-------- Given data

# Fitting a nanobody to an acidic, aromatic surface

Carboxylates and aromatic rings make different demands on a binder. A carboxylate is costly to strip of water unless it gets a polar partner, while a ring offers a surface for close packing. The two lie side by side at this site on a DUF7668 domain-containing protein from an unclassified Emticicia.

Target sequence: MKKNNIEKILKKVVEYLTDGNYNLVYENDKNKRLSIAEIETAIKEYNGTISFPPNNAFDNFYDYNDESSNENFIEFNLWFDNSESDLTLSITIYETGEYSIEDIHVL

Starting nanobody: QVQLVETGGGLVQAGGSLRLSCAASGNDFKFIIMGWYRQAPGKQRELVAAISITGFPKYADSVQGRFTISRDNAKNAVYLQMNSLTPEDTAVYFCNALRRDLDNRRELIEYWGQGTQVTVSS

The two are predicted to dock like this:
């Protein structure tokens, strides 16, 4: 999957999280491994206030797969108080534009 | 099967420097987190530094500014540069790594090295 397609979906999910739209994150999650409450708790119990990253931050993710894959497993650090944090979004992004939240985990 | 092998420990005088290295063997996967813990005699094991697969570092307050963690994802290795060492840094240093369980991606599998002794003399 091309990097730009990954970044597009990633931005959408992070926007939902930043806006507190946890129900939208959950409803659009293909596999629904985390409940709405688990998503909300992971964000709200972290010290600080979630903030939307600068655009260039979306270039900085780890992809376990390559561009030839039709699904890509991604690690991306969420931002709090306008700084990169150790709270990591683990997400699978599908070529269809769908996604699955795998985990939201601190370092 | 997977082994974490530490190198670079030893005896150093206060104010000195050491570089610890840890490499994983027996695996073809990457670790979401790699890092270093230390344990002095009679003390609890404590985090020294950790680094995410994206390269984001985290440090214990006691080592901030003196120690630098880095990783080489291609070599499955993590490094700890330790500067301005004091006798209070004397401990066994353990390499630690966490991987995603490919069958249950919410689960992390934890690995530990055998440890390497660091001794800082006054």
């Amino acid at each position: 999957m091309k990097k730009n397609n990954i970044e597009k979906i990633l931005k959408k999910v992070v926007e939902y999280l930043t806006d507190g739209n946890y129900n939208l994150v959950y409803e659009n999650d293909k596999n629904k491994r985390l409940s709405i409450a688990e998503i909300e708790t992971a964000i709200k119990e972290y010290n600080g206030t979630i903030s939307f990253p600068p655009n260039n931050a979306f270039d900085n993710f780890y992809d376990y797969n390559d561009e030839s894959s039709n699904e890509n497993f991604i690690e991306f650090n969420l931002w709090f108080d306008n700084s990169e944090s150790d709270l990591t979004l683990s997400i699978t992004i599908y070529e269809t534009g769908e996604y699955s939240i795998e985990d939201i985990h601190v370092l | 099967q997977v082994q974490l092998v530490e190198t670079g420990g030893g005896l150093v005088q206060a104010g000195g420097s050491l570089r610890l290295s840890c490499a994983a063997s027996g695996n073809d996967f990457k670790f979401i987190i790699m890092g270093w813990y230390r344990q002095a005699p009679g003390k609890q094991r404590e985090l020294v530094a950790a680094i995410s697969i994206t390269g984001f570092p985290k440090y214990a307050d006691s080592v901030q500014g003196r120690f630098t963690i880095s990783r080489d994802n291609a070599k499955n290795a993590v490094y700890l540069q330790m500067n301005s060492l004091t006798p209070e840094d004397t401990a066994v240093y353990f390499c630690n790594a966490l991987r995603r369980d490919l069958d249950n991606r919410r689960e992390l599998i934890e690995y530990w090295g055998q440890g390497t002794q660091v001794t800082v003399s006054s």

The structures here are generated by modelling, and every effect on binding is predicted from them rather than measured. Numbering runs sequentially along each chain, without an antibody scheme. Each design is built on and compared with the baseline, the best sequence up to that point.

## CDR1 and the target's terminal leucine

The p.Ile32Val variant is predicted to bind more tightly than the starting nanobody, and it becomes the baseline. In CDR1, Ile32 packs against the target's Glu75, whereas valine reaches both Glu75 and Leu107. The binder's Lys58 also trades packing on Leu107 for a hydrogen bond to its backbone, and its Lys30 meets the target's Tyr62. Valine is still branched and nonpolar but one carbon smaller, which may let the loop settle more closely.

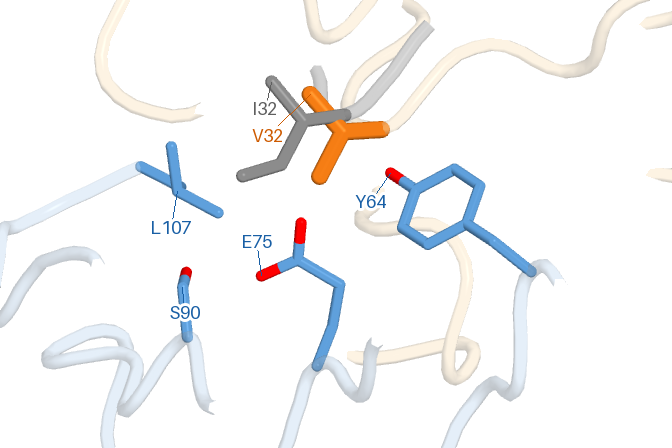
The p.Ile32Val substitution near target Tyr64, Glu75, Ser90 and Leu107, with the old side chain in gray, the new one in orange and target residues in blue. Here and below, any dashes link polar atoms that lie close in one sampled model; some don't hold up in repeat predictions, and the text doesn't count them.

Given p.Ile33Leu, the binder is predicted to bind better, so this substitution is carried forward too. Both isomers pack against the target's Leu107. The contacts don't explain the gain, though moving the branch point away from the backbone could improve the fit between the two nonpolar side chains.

----------------
-------- Given data

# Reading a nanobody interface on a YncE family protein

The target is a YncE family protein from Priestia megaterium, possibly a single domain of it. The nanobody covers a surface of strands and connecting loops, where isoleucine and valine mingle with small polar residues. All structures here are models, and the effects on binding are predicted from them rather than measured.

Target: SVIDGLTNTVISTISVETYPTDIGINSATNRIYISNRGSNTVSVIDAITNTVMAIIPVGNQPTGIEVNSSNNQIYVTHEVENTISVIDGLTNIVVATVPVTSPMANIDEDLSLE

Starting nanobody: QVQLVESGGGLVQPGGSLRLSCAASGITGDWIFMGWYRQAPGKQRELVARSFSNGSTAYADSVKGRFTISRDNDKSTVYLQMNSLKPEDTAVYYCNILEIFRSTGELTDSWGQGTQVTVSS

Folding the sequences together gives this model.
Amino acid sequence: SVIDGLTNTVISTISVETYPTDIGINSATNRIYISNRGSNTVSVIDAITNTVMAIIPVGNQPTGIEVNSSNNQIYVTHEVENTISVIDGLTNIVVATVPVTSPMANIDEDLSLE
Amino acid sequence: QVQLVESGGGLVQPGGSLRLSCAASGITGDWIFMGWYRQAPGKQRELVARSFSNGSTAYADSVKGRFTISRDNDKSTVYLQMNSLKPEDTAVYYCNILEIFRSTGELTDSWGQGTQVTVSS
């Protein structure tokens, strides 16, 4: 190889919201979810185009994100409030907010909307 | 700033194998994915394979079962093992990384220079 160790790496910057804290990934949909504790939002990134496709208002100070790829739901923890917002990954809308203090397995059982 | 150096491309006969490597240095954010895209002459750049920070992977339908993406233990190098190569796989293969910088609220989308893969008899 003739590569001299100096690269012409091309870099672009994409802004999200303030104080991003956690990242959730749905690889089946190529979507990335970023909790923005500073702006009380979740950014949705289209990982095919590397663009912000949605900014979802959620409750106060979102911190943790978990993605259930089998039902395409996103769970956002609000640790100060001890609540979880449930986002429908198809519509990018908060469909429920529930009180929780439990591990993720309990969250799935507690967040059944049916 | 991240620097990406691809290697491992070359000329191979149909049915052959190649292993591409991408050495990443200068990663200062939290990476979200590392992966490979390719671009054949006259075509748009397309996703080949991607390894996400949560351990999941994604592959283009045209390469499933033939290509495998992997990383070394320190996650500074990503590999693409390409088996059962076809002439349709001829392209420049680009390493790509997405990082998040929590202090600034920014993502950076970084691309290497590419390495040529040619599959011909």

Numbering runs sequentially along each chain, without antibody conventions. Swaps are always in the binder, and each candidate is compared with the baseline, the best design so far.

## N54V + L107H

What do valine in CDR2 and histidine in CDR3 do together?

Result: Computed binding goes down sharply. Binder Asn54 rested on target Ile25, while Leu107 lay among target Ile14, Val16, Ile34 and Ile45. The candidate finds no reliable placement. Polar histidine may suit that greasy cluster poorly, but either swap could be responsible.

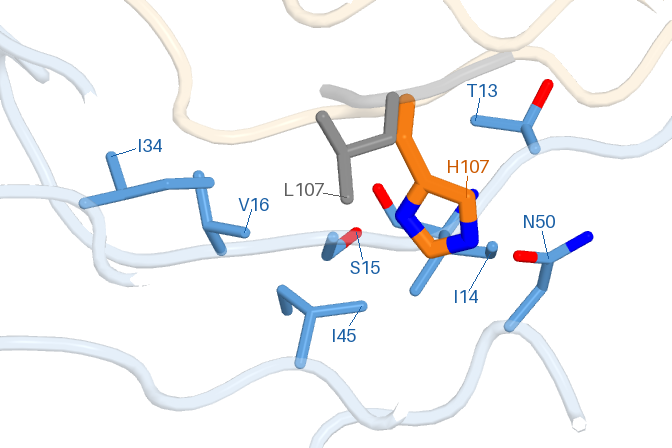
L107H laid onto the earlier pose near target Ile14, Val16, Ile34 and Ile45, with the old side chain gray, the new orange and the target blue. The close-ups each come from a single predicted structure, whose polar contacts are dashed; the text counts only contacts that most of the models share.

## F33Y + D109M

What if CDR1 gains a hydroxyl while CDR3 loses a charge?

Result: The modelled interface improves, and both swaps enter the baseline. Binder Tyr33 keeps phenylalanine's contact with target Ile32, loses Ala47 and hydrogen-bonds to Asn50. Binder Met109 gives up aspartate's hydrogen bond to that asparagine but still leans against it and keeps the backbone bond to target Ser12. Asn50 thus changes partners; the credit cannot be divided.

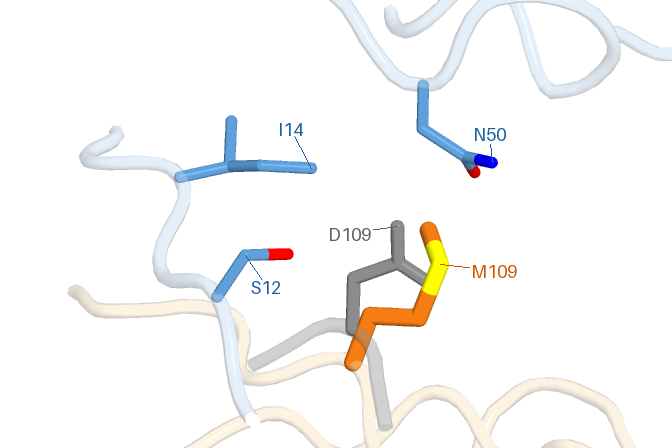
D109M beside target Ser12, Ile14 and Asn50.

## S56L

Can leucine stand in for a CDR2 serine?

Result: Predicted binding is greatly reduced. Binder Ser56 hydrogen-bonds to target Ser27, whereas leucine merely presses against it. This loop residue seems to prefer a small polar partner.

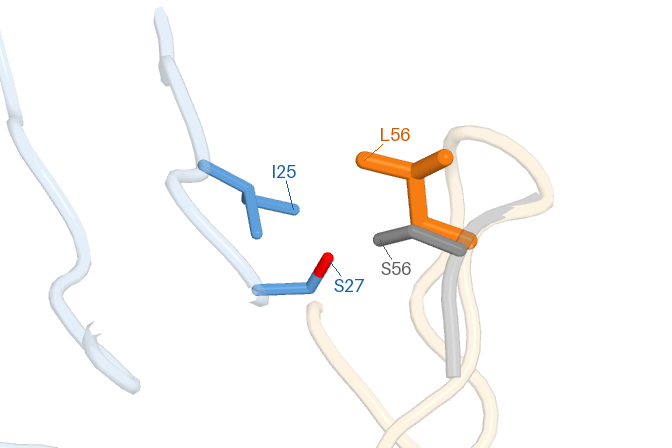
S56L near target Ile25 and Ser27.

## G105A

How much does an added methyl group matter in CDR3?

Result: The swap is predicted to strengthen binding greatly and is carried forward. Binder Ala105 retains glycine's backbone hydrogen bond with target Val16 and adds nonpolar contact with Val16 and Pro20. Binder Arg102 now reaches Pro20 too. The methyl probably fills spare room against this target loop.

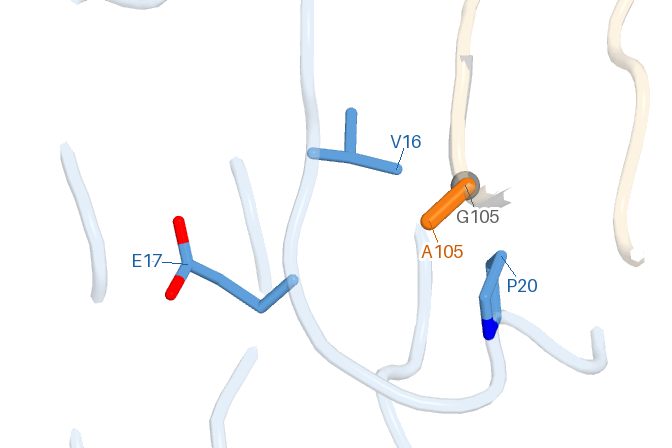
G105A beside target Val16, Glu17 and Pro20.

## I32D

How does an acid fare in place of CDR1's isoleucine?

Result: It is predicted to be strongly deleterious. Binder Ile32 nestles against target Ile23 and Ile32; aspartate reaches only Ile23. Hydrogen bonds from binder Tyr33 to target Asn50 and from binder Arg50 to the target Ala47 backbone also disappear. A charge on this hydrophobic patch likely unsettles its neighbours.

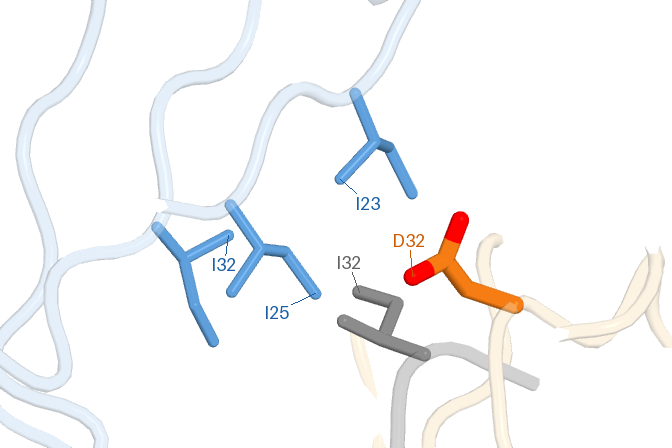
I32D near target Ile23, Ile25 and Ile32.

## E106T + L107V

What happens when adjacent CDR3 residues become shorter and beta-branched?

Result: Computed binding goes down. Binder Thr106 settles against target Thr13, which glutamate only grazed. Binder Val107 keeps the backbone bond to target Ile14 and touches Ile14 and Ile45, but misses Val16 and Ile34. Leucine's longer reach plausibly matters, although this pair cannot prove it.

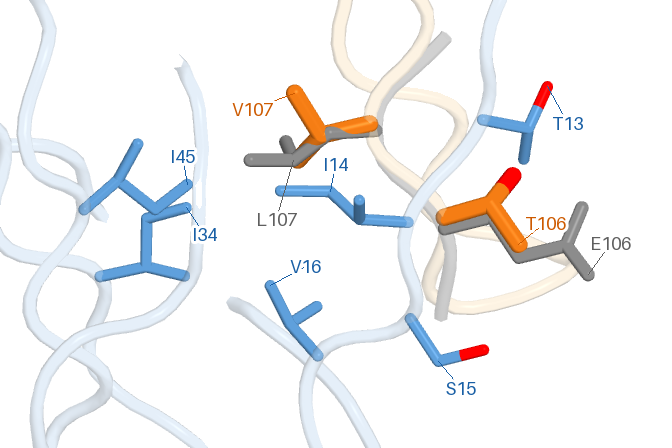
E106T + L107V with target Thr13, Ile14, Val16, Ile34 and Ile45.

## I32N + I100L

----------------
-------- Given data

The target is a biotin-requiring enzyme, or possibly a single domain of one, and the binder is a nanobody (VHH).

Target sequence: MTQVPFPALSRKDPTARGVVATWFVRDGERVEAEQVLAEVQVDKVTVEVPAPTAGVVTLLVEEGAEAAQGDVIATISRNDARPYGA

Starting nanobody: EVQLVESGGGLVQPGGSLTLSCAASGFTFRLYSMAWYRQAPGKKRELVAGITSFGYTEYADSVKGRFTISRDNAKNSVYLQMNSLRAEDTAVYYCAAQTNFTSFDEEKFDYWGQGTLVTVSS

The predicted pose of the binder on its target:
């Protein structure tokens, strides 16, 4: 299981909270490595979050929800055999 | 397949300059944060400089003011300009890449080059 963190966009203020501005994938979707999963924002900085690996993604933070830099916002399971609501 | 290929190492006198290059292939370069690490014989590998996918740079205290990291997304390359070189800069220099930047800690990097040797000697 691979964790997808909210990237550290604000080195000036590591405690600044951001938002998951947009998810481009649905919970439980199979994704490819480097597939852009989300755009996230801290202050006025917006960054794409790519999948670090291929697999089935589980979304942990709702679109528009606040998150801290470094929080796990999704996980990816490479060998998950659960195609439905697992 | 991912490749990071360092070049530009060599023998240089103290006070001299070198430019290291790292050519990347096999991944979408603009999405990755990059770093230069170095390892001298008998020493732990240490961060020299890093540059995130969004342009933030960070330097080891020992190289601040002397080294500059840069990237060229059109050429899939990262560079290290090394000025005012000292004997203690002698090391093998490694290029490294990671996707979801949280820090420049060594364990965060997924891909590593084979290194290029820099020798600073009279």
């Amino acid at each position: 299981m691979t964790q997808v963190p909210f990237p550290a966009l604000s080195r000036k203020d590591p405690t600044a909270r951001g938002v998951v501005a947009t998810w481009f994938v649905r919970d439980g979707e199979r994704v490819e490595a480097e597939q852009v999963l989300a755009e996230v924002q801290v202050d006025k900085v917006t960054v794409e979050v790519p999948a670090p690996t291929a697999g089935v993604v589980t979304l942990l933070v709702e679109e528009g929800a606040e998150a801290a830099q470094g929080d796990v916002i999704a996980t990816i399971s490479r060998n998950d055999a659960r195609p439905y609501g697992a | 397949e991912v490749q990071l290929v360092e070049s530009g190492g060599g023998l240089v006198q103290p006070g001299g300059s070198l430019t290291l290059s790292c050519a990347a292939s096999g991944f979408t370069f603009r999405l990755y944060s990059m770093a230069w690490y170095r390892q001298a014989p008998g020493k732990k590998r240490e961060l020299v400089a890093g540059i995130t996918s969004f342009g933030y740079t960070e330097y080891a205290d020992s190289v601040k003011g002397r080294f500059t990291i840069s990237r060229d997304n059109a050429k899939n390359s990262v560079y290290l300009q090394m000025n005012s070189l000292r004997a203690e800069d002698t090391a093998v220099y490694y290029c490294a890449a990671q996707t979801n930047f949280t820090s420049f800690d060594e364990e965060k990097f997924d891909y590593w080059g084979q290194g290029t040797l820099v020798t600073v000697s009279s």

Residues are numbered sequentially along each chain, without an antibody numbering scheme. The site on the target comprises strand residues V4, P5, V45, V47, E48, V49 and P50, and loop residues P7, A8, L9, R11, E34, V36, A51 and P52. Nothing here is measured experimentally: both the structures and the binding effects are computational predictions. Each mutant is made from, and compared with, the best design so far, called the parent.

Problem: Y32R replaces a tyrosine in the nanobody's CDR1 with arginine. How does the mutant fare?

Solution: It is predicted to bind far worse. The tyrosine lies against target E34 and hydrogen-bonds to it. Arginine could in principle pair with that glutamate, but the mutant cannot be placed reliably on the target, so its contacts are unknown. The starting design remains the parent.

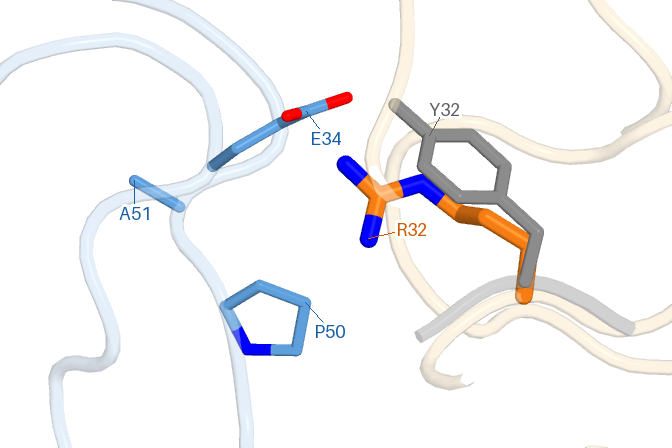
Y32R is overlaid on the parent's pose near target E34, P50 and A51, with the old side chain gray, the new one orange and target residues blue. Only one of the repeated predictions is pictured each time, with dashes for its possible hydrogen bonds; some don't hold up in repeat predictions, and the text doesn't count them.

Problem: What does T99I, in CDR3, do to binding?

----------------

Would you copy out, exactly and with no pictures, only the lines above from the one that contains "G105A beside target Val16, Glu17 and Pro20." through the one that contains "What happens when"?

**Exercise result**:
G105A beside target Val16, Glu17 and Pro20.

## I32D

How does an acid fare in place of CDR1's isoleucine?

Result: It is predicted to be strongly deleterious. Binder Ile32 nestles against target Ile23 and Ile32; aspartate reaches only Ile23. Hydrogen bonds from binder Tyr33 to target Asn50 and from binder Arg50 to the target Ala47 backbone also disappear. A charge on this hydrophobic patch likely unsettles its neighbours.

I32D near target Ile23, Ile25 and Ile32.

## E106T + L107V

What happens when adjacent CDR3 residues become shorter and beta-branched?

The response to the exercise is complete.